一日三食マクドナルドの生活を30日間続けるとどうなるのか?っていう本当にばかばかしい実験を、監督のモーガン・スパーロックが自分の体を実験台にして実行した記録映画。(あぁもうこの無意味なばかさ加減がたまりません。)

ルール。

1.30日間、マクドナルドで手に入るものだけ食べる(水を含む)
2.残してはいけない
3.スーパーサイズを勧められたら断らない
4.全てのメニューを必ず1回は食べる
5.平均的なアメリカ人の運動量にあわせる
6.必ず絶対1日3食!

pic「ほかの人がやると、家に帰ってカメラ回ってないとこでこっそりブロッコリーとか食べたりしてるかもしんないじゃん」ていう理由で自分が実験台になったというだけあって、監督のスパーロックの徹底ぶりはほんとにすごい。

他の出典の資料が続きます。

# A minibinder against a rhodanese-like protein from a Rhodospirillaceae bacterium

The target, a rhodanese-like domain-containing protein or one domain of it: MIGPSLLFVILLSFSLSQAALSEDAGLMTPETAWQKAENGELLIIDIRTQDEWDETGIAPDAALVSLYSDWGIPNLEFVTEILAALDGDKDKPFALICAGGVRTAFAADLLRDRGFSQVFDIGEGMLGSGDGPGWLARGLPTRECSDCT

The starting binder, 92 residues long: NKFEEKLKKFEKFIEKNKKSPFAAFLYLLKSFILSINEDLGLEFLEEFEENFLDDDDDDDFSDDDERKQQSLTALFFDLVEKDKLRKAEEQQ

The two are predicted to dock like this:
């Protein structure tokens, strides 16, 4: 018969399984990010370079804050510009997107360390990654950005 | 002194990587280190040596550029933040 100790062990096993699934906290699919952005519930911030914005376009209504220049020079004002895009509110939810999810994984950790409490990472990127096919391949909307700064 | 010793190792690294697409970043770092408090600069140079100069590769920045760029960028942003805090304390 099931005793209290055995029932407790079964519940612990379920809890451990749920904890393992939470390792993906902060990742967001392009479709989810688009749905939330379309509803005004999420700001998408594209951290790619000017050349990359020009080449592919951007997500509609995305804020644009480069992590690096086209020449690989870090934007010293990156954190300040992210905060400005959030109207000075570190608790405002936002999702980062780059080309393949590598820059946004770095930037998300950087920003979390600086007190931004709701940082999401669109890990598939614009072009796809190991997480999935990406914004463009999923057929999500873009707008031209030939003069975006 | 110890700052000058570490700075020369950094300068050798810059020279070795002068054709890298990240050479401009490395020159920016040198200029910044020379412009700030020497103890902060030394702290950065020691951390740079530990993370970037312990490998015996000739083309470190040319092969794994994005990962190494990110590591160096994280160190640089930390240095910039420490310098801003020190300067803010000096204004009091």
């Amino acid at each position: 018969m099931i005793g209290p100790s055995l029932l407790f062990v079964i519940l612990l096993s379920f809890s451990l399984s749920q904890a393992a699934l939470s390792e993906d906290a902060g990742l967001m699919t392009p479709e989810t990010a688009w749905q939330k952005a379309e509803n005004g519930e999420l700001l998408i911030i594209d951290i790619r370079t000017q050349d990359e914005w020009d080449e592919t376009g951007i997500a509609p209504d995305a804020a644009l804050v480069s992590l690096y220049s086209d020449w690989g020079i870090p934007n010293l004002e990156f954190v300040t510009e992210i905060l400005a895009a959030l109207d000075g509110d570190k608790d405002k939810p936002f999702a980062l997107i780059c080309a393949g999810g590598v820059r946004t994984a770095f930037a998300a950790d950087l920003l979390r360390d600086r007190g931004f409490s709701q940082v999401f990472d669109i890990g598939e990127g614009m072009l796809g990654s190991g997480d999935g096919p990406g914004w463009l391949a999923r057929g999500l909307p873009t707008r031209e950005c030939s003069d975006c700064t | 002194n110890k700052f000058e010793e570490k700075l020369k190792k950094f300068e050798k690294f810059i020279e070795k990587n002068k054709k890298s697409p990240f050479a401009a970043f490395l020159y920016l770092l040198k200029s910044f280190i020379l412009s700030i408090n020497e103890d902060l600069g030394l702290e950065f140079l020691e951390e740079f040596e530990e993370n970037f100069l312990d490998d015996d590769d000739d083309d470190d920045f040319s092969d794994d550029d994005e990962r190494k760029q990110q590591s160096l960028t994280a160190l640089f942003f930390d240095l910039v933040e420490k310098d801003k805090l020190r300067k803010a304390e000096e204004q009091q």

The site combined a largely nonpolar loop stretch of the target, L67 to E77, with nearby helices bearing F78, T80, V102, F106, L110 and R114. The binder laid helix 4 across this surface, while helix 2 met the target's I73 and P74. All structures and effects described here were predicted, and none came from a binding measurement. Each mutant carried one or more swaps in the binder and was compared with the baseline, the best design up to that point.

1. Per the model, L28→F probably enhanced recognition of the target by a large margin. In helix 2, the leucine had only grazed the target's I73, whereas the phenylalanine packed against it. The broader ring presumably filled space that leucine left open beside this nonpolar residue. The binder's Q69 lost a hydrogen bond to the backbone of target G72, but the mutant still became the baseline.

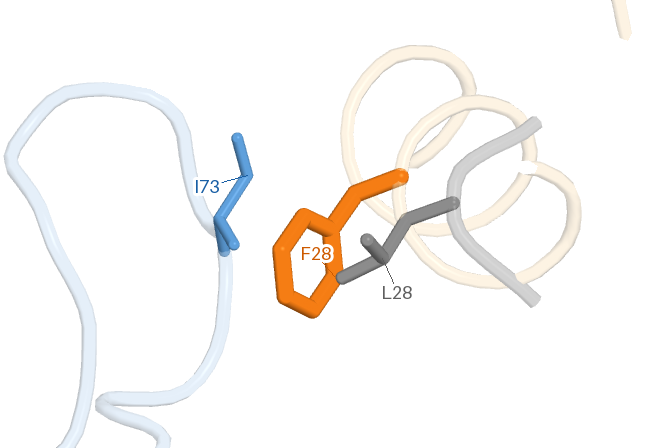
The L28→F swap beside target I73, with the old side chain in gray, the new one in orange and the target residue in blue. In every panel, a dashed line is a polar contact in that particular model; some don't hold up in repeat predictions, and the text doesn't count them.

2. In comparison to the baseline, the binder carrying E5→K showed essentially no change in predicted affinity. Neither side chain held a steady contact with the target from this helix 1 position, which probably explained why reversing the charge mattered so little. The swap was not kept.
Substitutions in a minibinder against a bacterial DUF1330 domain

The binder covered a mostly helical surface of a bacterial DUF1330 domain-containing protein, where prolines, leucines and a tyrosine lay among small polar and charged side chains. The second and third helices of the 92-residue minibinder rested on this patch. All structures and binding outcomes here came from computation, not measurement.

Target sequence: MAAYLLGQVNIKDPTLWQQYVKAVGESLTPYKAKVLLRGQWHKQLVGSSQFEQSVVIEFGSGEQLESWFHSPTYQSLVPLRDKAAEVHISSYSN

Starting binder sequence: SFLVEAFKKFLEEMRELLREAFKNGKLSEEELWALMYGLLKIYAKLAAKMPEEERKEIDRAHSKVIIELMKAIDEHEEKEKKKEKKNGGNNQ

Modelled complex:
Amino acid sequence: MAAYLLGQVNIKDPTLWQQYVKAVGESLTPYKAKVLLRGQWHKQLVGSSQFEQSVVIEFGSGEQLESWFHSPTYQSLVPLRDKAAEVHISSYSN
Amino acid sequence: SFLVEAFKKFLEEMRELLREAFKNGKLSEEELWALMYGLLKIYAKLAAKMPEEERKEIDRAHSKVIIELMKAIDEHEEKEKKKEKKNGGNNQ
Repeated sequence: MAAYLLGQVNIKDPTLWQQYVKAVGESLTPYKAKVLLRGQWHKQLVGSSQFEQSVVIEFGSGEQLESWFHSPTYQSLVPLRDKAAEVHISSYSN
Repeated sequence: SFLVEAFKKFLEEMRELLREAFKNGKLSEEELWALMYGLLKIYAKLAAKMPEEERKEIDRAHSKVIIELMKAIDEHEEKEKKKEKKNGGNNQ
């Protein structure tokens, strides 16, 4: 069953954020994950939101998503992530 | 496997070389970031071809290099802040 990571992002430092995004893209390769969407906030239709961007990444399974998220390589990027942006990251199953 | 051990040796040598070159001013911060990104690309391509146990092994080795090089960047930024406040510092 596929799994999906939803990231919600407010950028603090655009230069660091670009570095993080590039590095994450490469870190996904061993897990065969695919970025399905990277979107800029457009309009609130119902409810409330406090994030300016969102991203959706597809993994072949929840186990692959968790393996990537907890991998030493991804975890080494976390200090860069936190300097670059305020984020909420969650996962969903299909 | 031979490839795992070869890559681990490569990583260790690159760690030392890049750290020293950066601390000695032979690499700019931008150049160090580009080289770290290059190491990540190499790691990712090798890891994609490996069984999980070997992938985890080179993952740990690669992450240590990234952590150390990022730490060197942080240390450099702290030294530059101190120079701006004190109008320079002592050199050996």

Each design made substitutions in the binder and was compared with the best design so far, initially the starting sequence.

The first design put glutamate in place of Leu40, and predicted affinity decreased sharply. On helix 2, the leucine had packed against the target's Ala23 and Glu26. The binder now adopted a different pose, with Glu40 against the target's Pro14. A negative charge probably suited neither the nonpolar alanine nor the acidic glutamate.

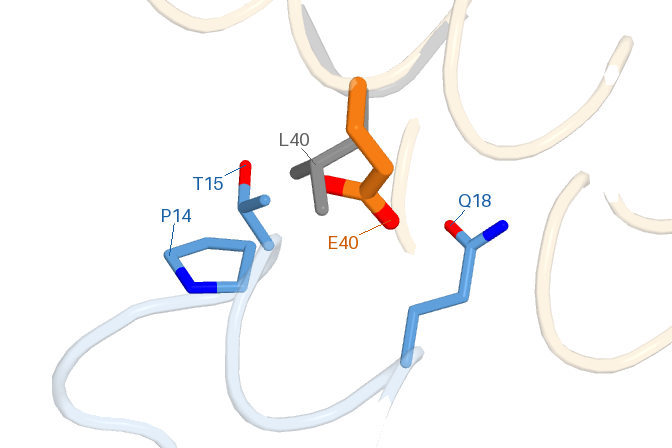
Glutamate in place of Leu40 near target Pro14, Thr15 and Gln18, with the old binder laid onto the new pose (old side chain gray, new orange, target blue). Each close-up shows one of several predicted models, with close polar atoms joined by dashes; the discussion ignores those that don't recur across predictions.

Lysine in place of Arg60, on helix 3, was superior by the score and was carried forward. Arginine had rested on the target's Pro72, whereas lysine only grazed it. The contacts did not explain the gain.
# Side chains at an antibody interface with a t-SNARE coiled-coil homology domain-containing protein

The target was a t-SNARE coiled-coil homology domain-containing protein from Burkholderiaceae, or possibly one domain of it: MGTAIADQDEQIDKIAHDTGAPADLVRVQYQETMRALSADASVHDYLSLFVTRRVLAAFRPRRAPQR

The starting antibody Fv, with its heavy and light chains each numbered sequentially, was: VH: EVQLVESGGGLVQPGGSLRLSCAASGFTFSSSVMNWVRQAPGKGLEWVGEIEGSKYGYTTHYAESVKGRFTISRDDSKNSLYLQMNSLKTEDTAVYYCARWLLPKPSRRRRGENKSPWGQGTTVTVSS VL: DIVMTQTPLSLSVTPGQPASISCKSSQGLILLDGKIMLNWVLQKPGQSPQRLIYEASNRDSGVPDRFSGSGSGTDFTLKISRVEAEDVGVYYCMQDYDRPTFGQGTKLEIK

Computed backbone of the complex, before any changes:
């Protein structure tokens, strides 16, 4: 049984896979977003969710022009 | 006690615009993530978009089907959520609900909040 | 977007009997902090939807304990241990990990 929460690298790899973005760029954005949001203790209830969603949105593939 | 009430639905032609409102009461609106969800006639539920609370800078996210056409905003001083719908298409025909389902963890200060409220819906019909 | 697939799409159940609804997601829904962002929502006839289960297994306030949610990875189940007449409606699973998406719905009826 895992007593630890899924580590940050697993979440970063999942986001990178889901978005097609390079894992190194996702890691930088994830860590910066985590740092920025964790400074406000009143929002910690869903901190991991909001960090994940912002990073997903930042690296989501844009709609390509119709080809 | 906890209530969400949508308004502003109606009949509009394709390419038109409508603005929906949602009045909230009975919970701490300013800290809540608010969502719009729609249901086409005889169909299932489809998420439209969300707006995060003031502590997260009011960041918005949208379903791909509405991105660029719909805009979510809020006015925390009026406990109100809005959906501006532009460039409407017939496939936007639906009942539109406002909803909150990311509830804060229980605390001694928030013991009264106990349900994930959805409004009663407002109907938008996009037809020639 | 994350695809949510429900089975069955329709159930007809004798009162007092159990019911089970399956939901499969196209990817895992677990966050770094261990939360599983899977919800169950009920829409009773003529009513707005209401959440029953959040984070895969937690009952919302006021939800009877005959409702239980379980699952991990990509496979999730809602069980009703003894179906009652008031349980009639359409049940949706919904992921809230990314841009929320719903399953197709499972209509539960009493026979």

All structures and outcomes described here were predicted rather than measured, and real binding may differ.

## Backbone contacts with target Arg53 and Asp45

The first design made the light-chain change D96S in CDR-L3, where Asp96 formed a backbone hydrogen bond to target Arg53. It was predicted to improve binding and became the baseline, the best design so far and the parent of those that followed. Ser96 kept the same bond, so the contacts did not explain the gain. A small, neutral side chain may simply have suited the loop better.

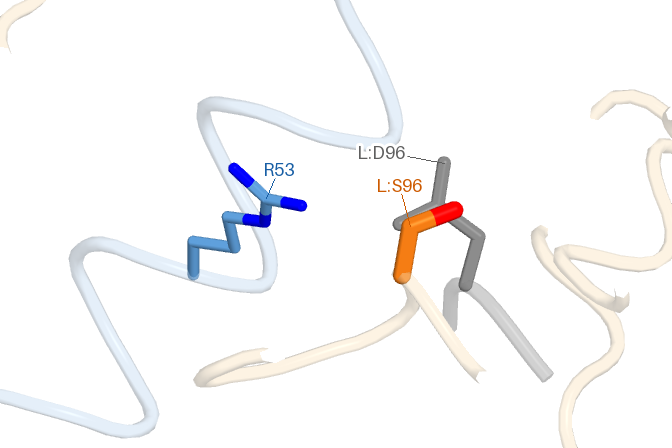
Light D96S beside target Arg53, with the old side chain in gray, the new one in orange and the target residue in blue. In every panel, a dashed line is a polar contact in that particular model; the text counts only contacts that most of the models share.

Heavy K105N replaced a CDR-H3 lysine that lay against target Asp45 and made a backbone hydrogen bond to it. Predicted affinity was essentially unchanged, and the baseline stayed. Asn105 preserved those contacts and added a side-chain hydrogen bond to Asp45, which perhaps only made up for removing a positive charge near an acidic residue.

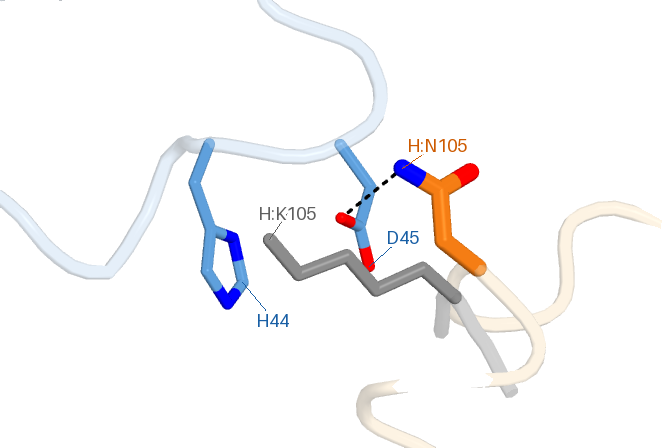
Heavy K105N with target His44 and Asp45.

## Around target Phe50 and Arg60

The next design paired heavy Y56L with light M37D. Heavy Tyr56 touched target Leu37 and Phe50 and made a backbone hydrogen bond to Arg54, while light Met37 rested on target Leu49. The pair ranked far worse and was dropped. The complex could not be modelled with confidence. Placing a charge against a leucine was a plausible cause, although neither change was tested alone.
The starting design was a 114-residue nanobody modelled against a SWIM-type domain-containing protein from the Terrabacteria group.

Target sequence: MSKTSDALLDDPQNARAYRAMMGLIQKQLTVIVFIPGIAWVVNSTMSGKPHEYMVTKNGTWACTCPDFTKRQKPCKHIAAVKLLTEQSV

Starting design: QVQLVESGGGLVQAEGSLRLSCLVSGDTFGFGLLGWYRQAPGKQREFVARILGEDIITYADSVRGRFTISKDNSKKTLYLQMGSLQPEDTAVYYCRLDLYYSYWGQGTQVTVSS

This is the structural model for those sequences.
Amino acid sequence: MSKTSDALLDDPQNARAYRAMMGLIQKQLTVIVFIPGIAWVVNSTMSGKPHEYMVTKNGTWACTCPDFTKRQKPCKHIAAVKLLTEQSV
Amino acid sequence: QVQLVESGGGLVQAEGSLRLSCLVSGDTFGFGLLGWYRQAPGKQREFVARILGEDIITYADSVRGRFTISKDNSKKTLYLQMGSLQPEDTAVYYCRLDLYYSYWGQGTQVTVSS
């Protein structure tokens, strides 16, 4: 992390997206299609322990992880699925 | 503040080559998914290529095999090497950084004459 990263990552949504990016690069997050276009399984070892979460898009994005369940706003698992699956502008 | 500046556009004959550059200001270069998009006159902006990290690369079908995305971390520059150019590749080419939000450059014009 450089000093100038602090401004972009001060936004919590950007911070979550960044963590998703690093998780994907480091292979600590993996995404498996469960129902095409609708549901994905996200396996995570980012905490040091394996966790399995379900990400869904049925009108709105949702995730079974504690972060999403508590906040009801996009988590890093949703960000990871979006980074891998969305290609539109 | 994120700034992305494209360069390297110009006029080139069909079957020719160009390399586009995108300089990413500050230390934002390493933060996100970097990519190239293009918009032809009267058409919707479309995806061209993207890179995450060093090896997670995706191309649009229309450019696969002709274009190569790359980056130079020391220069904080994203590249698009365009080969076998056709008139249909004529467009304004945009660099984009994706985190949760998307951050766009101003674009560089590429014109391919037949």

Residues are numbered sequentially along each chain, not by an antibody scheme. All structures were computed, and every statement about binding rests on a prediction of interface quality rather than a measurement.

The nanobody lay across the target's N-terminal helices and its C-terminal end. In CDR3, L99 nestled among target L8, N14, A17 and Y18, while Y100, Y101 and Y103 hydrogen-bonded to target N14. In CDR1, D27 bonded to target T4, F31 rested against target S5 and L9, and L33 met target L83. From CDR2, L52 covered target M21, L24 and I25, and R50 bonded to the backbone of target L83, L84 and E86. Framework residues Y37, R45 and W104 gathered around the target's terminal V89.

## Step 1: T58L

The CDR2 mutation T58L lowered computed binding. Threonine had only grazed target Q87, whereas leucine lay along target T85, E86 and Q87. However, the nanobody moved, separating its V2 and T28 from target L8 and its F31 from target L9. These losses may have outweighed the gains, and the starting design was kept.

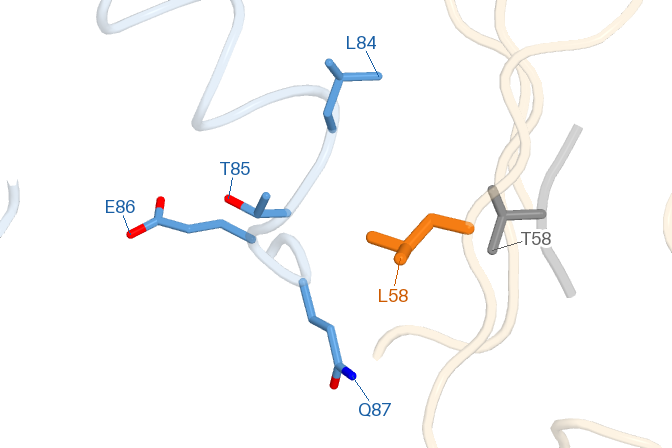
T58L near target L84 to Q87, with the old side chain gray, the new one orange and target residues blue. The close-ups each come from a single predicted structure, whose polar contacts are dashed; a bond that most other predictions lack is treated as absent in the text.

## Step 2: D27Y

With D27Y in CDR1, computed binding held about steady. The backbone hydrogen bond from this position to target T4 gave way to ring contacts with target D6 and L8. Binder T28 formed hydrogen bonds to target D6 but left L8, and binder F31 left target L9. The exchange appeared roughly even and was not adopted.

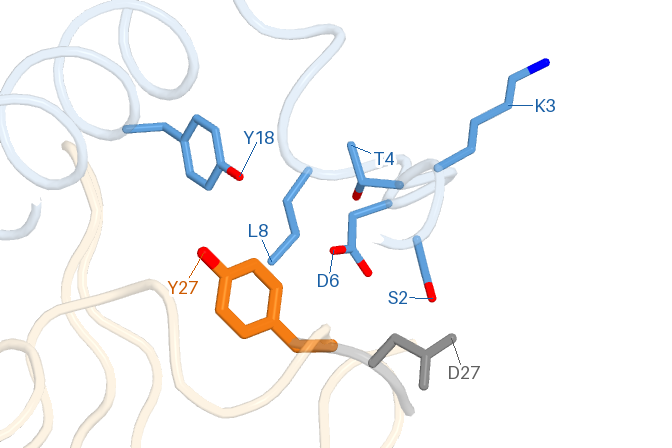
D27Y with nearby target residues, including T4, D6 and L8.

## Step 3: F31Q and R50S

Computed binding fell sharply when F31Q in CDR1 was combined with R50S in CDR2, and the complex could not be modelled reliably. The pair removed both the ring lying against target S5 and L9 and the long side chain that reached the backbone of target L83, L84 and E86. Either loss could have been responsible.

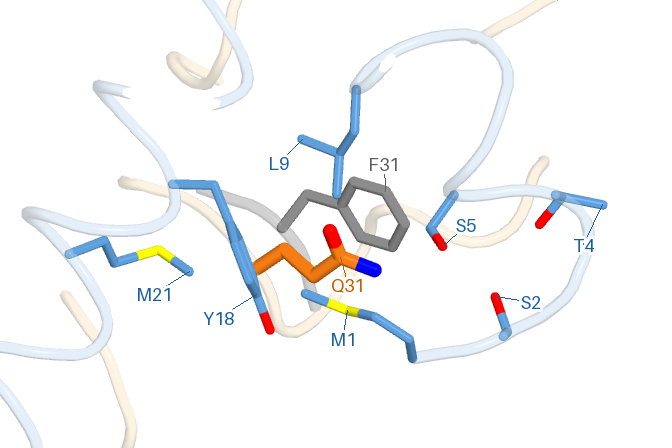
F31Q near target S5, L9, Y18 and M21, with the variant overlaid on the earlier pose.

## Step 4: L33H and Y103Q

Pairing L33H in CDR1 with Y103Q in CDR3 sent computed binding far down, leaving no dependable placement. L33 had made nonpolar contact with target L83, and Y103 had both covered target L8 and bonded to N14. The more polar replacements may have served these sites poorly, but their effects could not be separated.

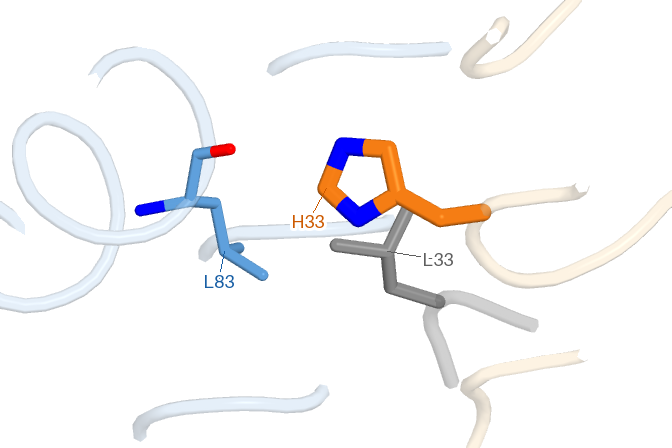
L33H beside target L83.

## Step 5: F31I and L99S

ルール5のアメリカ人の運動量ってのが、歩行量でいうと1日2000歩ぐらいでしかないから、それを超えないように万歩計つけてて、昼のマック買いにタクシーで移動。栄養士にビタミン剤だけでも摂取するように言われても、「マックのメニューにない」という理由で拒否。でもその意気込みとは裏腹に、開始早々2日目でもう吐いたりしてるし。こんなんで大丈夫なの?といきなり不安。果たしてやりとげられるのか?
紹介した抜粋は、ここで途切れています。